Contracted out by RC Baker Ltd., we booked RD to make a special trip to the Nene Valley for a couple of weeks in August, visiting six different sites, managed by seven different landowners to create seven kilometres of ditches, providing tens of thousands of square metres of wetland habitat across the Nene Valley - a veritable Nature Recovery Network.
The background
The aim of this work has been to create a series of shallow ditches and scrapes, enabling water to be retained on land beyond the winter months, providing new nesting and breeding spaces primarily for overwintering and breeding waders such as lapwing, snipe, redshank and curlew. Of course, with this new wetland habitat a whole host of other species of fauna and flora will also establish.

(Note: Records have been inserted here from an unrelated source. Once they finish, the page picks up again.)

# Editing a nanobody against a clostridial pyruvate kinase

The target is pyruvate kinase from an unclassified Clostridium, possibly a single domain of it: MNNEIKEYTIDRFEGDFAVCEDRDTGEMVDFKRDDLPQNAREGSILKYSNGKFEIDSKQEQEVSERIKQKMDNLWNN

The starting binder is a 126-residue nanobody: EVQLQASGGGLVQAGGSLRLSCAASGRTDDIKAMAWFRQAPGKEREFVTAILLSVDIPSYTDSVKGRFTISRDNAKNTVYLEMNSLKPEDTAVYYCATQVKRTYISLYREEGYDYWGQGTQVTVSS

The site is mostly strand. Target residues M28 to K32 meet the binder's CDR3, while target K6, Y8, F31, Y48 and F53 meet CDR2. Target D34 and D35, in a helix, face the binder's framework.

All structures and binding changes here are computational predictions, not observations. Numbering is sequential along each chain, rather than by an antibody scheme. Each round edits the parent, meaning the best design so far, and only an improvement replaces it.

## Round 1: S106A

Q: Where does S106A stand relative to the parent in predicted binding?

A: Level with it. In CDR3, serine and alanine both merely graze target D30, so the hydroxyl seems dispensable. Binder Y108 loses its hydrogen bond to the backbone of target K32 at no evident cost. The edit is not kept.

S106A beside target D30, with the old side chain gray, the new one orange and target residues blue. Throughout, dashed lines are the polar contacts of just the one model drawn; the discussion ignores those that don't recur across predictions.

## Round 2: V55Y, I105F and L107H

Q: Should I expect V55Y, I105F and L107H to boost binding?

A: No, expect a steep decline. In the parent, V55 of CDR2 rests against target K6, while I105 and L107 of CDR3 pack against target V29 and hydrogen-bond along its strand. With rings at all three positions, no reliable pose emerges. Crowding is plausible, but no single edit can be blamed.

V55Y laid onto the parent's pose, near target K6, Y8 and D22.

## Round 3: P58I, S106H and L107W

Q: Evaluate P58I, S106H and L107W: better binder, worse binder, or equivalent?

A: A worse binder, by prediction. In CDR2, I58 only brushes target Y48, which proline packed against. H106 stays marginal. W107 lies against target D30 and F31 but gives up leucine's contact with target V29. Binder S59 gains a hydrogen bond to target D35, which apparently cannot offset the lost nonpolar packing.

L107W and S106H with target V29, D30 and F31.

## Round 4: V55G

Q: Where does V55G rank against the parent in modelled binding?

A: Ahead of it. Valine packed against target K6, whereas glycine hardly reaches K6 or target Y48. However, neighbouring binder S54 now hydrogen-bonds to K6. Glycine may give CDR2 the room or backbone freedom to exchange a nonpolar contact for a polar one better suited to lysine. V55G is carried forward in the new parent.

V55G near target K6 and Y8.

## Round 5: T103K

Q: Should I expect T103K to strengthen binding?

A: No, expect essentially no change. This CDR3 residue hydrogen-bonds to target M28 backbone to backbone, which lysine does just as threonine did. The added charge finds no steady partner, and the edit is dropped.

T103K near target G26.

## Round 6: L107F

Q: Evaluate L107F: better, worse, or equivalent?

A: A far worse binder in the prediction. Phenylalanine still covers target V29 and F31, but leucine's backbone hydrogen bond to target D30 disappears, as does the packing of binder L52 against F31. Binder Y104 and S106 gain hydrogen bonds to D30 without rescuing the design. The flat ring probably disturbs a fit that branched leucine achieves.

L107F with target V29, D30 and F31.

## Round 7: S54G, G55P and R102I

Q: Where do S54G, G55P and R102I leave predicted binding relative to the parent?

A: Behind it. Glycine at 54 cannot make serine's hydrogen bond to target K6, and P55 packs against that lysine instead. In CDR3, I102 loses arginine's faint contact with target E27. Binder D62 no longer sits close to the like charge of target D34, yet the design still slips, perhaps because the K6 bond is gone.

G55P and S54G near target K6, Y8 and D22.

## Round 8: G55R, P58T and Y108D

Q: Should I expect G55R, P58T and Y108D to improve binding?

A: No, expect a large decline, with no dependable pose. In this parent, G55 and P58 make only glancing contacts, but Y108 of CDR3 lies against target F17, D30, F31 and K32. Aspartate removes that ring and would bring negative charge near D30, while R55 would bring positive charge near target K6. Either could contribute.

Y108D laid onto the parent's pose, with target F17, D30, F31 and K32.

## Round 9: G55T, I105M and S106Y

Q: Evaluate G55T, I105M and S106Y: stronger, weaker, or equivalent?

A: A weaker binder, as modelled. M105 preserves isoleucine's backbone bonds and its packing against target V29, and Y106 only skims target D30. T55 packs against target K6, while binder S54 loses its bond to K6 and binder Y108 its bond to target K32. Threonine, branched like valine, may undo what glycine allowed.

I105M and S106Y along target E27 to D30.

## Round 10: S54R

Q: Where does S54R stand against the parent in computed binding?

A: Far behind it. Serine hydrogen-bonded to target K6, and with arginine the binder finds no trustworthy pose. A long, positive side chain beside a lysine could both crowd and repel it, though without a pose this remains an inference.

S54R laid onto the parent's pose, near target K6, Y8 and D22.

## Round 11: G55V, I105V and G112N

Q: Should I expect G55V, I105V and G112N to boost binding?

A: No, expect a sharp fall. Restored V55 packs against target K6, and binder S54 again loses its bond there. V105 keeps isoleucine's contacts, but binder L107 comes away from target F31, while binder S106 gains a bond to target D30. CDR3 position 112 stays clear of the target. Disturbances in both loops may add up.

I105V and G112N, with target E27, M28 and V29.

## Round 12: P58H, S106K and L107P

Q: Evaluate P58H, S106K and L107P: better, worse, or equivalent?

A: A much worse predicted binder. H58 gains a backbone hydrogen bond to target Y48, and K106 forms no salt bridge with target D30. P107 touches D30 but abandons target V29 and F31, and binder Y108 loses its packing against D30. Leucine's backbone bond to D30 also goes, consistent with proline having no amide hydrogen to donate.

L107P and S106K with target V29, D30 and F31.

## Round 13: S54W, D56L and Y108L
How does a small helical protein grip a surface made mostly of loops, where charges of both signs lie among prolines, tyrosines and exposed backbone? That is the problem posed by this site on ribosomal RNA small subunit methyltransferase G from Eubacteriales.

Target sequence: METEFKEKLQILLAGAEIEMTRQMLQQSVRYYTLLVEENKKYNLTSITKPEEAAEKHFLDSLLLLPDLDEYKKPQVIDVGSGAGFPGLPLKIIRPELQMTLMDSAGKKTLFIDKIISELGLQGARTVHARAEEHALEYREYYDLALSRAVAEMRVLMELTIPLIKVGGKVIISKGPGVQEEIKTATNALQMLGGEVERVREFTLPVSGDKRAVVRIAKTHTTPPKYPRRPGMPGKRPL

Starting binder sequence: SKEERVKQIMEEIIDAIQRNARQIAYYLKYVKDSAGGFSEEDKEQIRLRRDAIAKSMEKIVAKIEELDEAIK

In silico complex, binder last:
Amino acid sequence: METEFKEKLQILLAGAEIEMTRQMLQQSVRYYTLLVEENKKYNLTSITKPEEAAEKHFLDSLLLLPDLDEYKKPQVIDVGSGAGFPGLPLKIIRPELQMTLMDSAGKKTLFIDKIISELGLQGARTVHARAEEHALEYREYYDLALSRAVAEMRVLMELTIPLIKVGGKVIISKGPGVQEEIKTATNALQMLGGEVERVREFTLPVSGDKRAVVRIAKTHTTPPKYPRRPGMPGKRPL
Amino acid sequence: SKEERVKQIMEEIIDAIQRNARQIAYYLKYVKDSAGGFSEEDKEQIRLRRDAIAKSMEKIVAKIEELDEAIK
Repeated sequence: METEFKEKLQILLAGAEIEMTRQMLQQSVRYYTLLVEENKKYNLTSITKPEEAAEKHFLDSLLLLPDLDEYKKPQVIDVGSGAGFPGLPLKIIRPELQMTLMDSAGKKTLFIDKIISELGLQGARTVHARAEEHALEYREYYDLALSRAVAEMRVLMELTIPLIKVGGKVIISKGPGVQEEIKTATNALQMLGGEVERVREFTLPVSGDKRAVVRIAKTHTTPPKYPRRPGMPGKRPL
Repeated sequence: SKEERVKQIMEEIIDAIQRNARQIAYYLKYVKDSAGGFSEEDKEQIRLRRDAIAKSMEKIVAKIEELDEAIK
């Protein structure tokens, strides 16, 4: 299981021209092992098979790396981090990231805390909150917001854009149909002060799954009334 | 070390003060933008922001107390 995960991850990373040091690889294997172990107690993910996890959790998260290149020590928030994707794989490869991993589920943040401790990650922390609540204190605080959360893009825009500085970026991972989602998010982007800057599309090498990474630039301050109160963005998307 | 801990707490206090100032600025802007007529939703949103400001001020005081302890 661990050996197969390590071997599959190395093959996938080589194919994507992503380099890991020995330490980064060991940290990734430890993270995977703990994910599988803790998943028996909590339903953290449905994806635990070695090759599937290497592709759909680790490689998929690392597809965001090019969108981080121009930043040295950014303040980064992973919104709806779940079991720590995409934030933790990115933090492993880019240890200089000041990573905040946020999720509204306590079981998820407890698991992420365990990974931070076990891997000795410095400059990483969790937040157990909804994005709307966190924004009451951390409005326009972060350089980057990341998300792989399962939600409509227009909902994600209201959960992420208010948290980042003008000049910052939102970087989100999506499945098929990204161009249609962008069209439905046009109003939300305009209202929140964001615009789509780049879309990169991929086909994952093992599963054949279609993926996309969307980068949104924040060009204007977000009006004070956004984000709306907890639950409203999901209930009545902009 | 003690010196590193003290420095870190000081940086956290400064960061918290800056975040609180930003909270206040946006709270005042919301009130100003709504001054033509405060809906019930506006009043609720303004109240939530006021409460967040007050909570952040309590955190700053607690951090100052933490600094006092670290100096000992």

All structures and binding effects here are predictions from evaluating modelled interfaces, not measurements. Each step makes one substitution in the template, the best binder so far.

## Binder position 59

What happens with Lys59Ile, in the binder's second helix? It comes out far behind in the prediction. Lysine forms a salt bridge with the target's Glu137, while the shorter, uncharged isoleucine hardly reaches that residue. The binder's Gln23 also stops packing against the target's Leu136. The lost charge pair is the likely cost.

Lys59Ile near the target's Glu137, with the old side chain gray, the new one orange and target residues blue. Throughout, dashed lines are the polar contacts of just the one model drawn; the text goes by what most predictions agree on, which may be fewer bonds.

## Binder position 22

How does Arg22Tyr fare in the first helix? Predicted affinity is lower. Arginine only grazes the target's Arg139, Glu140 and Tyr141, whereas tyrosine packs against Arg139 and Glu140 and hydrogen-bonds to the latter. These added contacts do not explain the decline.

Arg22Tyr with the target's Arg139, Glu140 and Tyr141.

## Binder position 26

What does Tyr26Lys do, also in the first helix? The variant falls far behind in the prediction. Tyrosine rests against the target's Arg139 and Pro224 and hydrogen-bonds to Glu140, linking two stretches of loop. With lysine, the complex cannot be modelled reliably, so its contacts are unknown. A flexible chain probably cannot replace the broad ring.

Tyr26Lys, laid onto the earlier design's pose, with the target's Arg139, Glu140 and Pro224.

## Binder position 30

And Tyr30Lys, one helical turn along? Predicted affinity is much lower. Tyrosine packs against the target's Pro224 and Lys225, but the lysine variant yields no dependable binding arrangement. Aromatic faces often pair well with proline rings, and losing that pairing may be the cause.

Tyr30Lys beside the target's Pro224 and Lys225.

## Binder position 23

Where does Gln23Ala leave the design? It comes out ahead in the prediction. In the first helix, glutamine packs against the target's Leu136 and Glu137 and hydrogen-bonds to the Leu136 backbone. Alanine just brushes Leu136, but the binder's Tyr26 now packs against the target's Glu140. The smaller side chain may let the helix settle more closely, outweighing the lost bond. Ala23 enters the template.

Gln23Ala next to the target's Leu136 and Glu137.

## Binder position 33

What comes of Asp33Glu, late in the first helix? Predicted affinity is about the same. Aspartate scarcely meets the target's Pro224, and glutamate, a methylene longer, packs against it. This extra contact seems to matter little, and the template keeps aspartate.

The roots of this work can be traced right back to 2002, when a number of sites in Northamptonshire were identified as potential sites for wetland restoration. As part of the Farming for the Future project that I am running as part of the Nenescape Landscape Partnership Scheme, grant funding has been made available through the National Lottery Heritage Fund for conservation work with farmers and landowners. This presented us with a fantastic opportunity to make a coordinated effort to create a series of wetland features across these sites.
The site furthest from the River Nene is at a distance of just 600 metres, and as such, all are regularly affected by, or inundated with water, particularly when the river is in peak flow. Early this year, contact was made with the relevant owners of each site, follow-up visits planned with interested landowners and, just like that, we had project RD up and running.